■ **What the exercise asks**
Retrieve each line that contains the word "only" from the entries below.
_ _ _ _ _
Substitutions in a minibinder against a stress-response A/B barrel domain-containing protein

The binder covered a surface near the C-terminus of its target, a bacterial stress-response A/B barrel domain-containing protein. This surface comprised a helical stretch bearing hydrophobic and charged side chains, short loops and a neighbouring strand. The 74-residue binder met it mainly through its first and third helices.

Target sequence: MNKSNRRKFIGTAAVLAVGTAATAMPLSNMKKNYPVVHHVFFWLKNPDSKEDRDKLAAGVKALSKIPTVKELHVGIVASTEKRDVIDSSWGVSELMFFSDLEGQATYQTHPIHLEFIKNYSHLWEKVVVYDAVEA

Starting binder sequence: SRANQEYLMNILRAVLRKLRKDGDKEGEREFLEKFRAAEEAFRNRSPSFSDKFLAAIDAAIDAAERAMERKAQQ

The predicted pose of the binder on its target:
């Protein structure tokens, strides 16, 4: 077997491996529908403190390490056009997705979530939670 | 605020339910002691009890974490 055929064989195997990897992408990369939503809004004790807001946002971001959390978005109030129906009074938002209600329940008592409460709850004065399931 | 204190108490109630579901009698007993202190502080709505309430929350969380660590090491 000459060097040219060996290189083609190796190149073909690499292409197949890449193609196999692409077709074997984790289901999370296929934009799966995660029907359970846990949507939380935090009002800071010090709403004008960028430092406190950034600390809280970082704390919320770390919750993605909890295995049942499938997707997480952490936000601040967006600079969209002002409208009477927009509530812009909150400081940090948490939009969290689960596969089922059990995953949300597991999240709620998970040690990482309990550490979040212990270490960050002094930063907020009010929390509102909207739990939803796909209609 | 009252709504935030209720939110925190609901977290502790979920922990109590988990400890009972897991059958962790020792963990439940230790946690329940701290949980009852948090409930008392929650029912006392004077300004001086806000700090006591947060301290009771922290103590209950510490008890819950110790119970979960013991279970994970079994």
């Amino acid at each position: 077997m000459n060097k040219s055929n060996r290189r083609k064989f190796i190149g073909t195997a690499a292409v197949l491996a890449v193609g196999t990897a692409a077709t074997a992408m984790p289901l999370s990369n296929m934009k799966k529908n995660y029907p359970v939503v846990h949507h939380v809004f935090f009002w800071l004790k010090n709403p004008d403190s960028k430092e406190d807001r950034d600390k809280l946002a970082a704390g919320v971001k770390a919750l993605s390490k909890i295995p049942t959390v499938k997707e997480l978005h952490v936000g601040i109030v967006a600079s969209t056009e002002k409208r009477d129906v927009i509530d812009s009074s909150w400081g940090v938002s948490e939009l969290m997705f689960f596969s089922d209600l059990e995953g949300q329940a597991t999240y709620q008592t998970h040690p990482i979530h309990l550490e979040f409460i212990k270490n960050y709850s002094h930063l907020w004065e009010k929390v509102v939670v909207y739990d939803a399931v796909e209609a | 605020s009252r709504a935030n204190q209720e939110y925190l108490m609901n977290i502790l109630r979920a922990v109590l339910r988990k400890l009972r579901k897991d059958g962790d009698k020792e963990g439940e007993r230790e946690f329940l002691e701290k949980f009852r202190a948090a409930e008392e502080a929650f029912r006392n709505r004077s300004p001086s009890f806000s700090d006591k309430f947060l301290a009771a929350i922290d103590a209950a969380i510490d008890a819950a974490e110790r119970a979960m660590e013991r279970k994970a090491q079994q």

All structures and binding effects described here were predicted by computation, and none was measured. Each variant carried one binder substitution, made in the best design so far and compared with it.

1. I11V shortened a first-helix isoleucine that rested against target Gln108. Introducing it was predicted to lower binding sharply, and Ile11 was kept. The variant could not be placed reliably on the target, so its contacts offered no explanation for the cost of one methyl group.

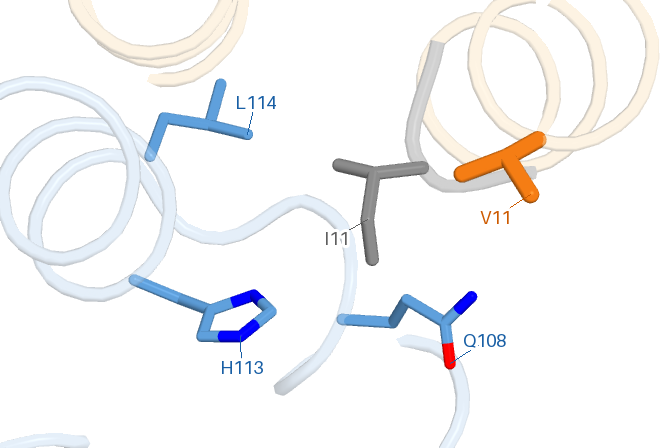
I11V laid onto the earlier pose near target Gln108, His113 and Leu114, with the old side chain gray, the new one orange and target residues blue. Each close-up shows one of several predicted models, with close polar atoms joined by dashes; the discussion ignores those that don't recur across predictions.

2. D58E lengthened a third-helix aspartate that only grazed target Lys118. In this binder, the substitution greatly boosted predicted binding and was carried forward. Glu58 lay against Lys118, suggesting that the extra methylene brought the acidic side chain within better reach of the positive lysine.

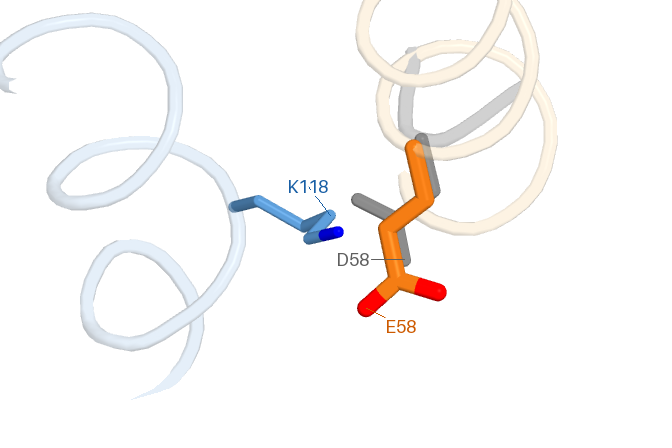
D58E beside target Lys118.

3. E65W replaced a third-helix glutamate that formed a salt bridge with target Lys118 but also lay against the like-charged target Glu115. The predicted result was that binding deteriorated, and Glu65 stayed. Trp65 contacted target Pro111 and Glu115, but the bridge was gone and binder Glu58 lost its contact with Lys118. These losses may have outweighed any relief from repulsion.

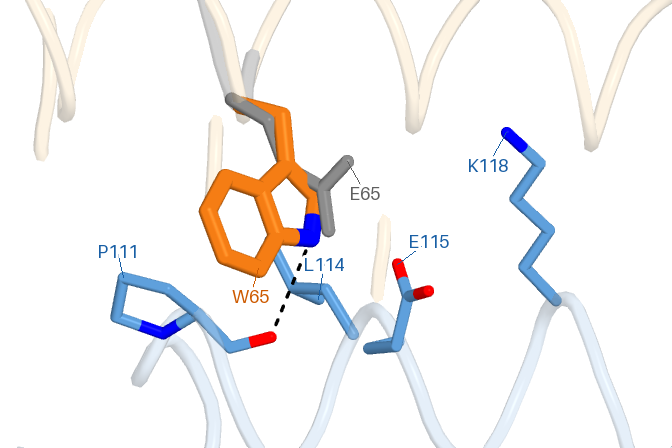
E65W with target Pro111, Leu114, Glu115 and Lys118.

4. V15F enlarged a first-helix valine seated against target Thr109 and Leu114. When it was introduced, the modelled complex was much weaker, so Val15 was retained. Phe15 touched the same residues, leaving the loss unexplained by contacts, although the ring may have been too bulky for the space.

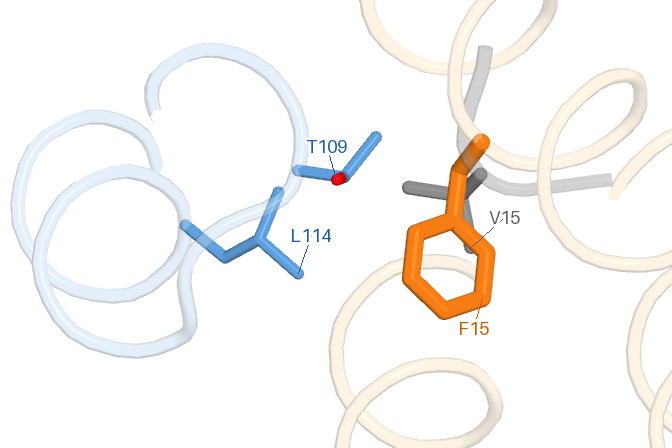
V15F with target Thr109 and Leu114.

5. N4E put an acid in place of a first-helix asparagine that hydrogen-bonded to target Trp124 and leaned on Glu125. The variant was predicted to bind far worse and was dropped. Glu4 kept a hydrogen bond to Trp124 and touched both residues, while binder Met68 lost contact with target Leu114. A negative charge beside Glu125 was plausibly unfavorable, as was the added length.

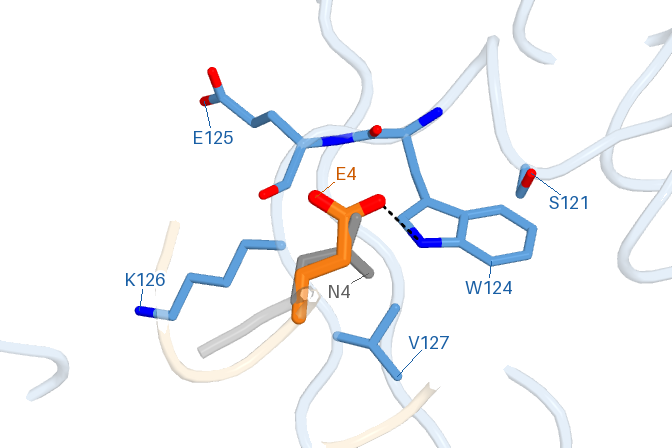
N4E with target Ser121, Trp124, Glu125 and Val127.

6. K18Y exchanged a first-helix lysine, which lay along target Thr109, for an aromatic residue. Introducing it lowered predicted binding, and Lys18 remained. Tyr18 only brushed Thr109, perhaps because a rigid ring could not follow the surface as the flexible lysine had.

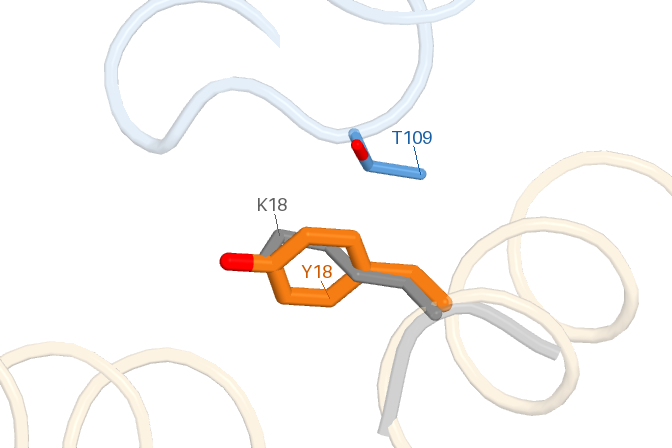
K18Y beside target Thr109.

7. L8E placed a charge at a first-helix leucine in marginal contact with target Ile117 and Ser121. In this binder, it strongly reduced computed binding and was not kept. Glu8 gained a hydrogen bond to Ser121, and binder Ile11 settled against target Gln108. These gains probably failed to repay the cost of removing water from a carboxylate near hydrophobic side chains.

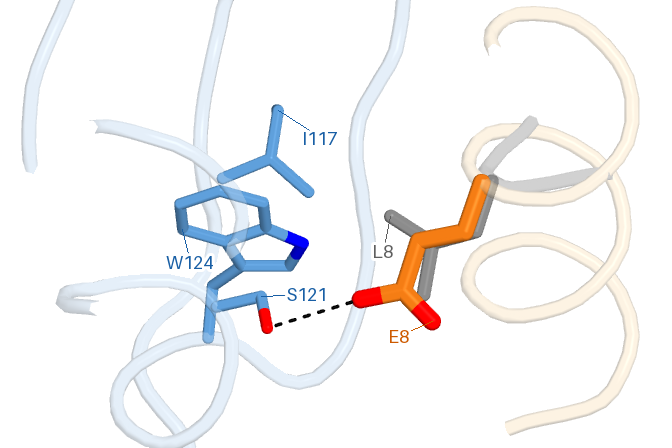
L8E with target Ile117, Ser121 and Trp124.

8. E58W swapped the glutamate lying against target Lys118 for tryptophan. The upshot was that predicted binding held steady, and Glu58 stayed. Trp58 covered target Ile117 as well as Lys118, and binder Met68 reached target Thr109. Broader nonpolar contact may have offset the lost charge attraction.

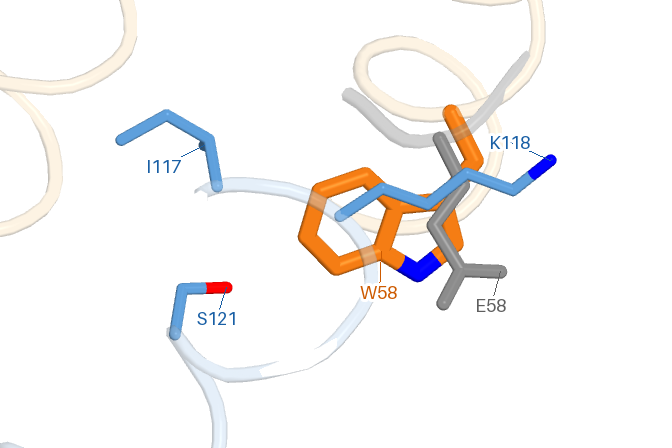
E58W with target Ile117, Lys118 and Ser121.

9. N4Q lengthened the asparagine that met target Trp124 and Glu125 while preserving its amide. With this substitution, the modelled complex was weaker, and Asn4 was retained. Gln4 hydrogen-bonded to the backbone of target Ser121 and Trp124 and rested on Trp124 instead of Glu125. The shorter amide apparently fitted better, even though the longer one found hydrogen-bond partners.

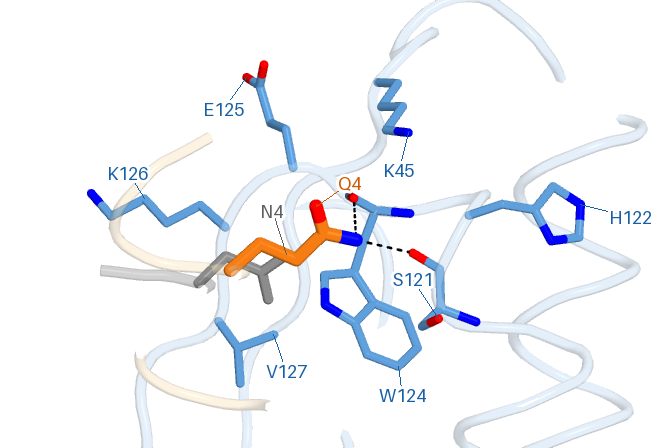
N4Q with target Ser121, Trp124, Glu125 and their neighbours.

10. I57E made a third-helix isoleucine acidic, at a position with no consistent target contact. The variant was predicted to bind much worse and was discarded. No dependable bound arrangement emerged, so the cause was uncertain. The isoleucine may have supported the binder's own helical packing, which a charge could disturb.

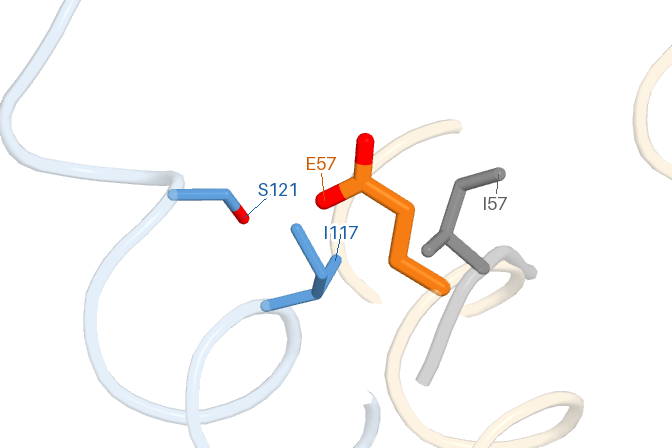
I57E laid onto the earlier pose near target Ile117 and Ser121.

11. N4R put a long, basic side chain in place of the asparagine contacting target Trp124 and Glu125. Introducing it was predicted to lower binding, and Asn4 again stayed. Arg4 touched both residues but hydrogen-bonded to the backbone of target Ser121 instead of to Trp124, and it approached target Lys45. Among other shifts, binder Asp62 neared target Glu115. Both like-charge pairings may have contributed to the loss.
_ _ _ _ _
■ **Output for this task**
2. D58E lengthened a third-helix aspartate that only grazed target Lys118. In this binder, the substitution greatly boosted predicted binding and was carried forward. Glu58 lay against Lys118, suggesting that the extra methylene brought the acidic side chain within better reach of the positive lysine.
6. K18Y exchanged a first-helix lysine, which lay along target Thr109, for an aromatic residue. Introducing it lowered predicted binding, and Lys18 remained. Tyr18 only brushed Thr109, perhaps because a rigid ring could not follow the surface as the flexible lysine had.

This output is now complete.